Light-intensity marketing activities could include:
- Reactivate past/dormant clients
- Tap your network
- Actively ask for referrals
- Network in your local area
- Start a newsletter
- Start a blog
- Nurture longer-term leads
- Strategically engage with colleagues, clients and prospects on social media
Medium-intensity marketing activities could include:
- Target and attend conferences
- Network strategically (i.e. join a board or committee; volunteer)
- Write guest articles
- Conduct direct mail campaigns
- Prospect via warm emails
- Make cold calls
- Respond to online job board postings
- Reach out to agencies
- Partner with complementary freelancers
High intensity marketing activities could include:
- Publish a book
- Reach out to high value prospects several times (and in a variety of ways) over the next 12 months
- Speak at public events
Remember, the goal here is to try something new and have fun with it. So be realistic about what you take on.
3. Set aside a fixed percentage of your income for experiences
This action is about rewarding yourself for your hard work—something we sometimes neglect.
Rewarding yourself is important.
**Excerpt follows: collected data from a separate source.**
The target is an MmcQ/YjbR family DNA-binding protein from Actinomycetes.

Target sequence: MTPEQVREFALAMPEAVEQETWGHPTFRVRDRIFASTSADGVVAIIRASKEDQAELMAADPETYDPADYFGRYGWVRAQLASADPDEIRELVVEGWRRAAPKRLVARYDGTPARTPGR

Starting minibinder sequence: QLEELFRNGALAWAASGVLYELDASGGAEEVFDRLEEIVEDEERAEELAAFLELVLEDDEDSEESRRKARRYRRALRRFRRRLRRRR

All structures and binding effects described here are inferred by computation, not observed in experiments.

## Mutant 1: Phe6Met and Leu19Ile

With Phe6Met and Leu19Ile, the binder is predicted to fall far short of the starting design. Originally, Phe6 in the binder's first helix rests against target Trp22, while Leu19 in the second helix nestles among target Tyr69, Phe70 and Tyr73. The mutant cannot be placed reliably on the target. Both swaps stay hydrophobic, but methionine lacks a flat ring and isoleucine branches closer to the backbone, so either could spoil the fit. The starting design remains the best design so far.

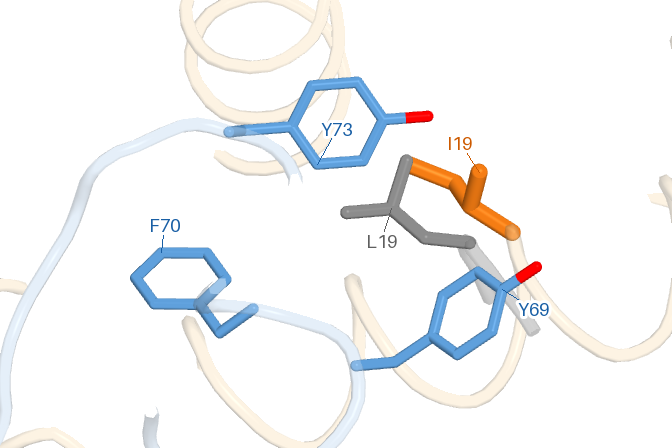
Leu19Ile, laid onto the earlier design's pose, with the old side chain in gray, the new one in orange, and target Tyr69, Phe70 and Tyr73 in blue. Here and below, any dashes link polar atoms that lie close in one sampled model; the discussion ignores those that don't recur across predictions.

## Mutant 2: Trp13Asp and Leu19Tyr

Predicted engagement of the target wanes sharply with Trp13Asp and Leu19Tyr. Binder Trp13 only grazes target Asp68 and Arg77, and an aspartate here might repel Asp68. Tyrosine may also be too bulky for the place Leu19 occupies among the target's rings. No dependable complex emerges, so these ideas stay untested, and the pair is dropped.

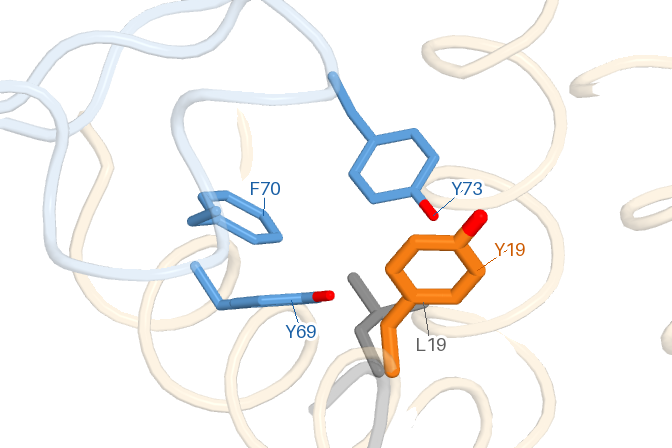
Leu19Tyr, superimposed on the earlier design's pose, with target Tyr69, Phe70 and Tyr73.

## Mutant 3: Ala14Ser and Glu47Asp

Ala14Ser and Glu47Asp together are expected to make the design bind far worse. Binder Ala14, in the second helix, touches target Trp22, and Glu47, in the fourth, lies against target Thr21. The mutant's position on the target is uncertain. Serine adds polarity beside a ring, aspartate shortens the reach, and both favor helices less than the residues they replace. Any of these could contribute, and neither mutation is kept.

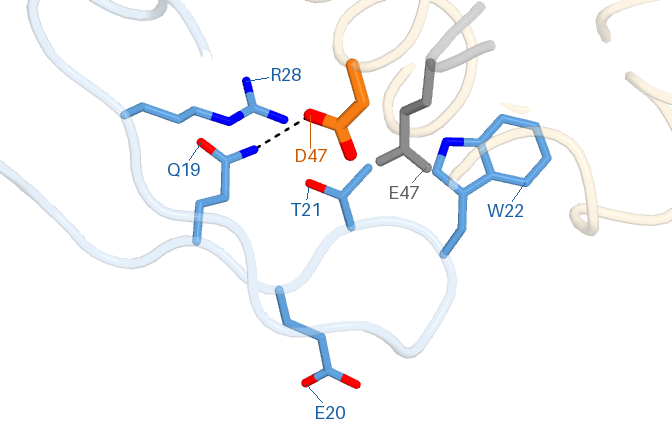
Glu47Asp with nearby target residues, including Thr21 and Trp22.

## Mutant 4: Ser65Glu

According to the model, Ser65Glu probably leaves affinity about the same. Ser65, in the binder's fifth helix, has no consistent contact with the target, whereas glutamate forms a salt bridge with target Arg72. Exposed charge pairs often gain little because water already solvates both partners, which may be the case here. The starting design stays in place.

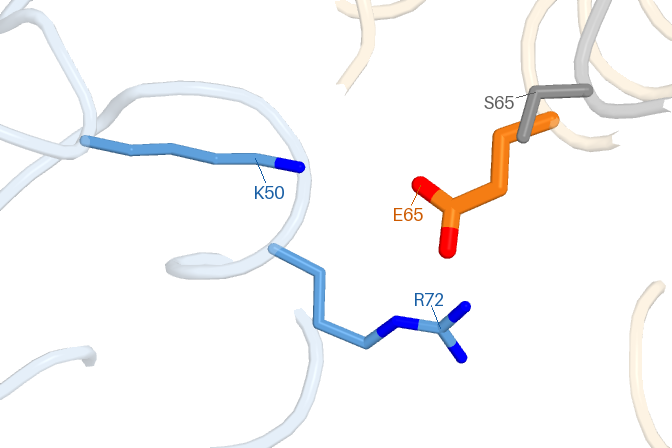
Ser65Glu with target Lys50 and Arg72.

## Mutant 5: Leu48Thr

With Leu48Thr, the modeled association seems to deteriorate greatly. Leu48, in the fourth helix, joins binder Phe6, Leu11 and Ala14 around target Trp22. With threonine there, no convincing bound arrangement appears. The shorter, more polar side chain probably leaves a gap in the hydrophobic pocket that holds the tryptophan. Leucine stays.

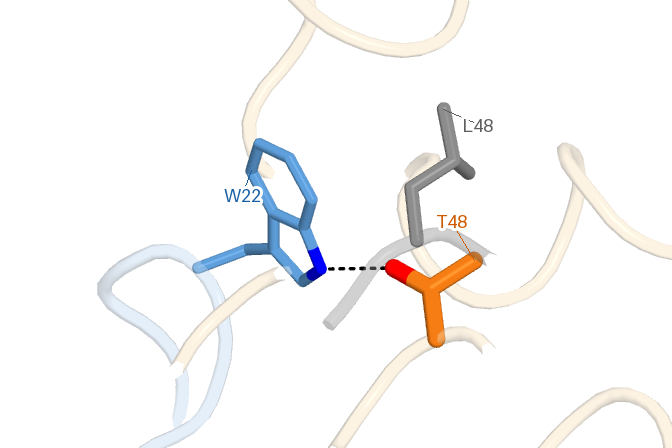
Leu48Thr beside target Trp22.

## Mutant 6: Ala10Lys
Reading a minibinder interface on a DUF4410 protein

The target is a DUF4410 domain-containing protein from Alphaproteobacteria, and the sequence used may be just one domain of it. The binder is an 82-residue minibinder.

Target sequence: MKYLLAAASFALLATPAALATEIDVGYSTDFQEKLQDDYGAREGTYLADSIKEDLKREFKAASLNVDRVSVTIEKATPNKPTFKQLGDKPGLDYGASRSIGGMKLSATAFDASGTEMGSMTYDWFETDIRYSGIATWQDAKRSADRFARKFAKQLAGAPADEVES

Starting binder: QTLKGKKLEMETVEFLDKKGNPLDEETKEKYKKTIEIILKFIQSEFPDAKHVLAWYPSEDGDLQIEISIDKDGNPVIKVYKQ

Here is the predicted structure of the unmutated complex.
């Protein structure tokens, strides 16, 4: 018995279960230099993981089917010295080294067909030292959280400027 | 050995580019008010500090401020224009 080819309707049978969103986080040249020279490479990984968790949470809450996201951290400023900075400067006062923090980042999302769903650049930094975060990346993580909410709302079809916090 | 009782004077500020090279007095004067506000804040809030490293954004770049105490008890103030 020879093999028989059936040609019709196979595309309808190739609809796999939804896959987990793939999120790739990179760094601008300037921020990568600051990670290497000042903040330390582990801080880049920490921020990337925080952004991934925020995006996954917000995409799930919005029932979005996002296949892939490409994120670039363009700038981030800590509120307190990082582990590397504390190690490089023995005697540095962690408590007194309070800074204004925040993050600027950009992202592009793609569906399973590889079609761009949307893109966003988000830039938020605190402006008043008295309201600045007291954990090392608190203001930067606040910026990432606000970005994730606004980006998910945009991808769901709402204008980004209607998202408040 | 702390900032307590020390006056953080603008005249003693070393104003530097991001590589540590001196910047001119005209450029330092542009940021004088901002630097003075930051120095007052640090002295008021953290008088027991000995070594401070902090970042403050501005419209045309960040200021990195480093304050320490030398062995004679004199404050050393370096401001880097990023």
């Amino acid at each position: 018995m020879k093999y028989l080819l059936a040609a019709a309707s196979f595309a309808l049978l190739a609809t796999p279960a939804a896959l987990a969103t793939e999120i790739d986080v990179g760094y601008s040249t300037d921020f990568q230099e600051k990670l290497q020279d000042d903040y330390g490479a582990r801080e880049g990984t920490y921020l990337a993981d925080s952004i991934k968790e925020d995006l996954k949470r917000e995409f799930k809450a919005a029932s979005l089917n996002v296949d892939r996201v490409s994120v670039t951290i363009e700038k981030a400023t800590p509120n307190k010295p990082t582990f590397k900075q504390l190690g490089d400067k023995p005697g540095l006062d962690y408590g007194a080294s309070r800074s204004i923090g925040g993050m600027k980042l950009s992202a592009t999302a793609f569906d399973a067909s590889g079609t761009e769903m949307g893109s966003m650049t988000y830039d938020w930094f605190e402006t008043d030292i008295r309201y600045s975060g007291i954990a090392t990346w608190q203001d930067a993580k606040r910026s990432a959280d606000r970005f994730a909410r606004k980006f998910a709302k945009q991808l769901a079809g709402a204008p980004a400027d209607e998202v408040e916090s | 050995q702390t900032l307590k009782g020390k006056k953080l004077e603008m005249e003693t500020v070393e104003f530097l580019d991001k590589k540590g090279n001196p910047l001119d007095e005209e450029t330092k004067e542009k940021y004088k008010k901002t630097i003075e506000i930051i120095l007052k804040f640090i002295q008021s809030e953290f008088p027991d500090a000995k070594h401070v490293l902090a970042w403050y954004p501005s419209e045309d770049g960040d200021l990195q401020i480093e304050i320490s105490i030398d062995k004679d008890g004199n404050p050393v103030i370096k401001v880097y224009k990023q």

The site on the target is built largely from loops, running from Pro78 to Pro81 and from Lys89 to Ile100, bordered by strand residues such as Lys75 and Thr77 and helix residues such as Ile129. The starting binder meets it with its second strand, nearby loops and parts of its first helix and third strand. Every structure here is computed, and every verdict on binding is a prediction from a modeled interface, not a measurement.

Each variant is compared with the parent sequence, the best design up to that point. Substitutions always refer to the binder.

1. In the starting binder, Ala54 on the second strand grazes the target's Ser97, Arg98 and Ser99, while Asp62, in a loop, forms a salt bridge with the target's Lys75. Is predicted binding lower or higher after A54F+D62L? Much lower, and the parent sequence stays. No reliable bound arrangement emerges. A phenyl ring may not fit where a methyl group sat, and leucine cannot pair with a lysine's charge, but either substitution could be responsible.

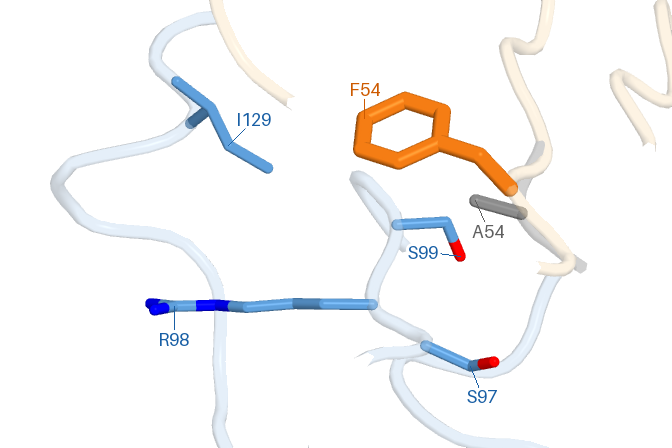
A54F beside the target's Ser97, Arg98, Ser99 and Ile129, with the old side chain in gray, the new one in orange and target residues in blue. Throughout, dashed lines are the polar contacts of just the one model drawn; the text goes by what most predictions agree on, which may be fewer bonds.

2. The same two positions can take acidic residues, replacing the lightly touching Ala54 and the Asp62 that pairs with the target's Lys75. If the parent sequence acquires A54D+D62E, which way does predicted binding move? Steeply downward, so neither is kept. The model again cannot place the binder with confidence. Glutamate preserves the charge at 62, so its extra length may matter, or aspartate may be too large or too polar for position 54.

And one of the best ways to do it is to set aside some of your income every month for experiences.
Why the emphasis on experiences instead of things? When we buy things, they make us happy for a while. But we adapt to them, and they quickly lose their significance.
Experiences stay with us much longer. Their significance endures, and the memories of our experience can stay with us for years and years.
Experiences also have the advantage of anticipation. They give us something to dream about and imagine in a way that things don’t.
Learn more about the benefits of experience rewards in these articles:
- “The Science Of Why You Should Spend Your Money On Experiences, Not Things,” Fast Company
- “Buy Experiences, Not Things,” The Atlantic
You don’t have to plan an expensive trip to get the benefits of experiences. It can be something much simpler. It just has to make you happy and excited.
And you don’t have to save a big percentage of your income either. What matters is that you set it aside consistently! It will add up over time.
Because you’ve put this money aside specifically for this experience—and have planned for it—you won’t feel guilty doing it!
So for this action, you need to do two things:
- Commit to making a plan for a fun experience.
- Commit to saving a percentage of your income for these experiences.
Now start dreaming and planning!
Here’s to a Fun and Prosperous 2018!
It’s hard to believe, but 2019 will be upon us before we know it.
So start 2018 off right by taking these three actions now to make this year the best ever for your business.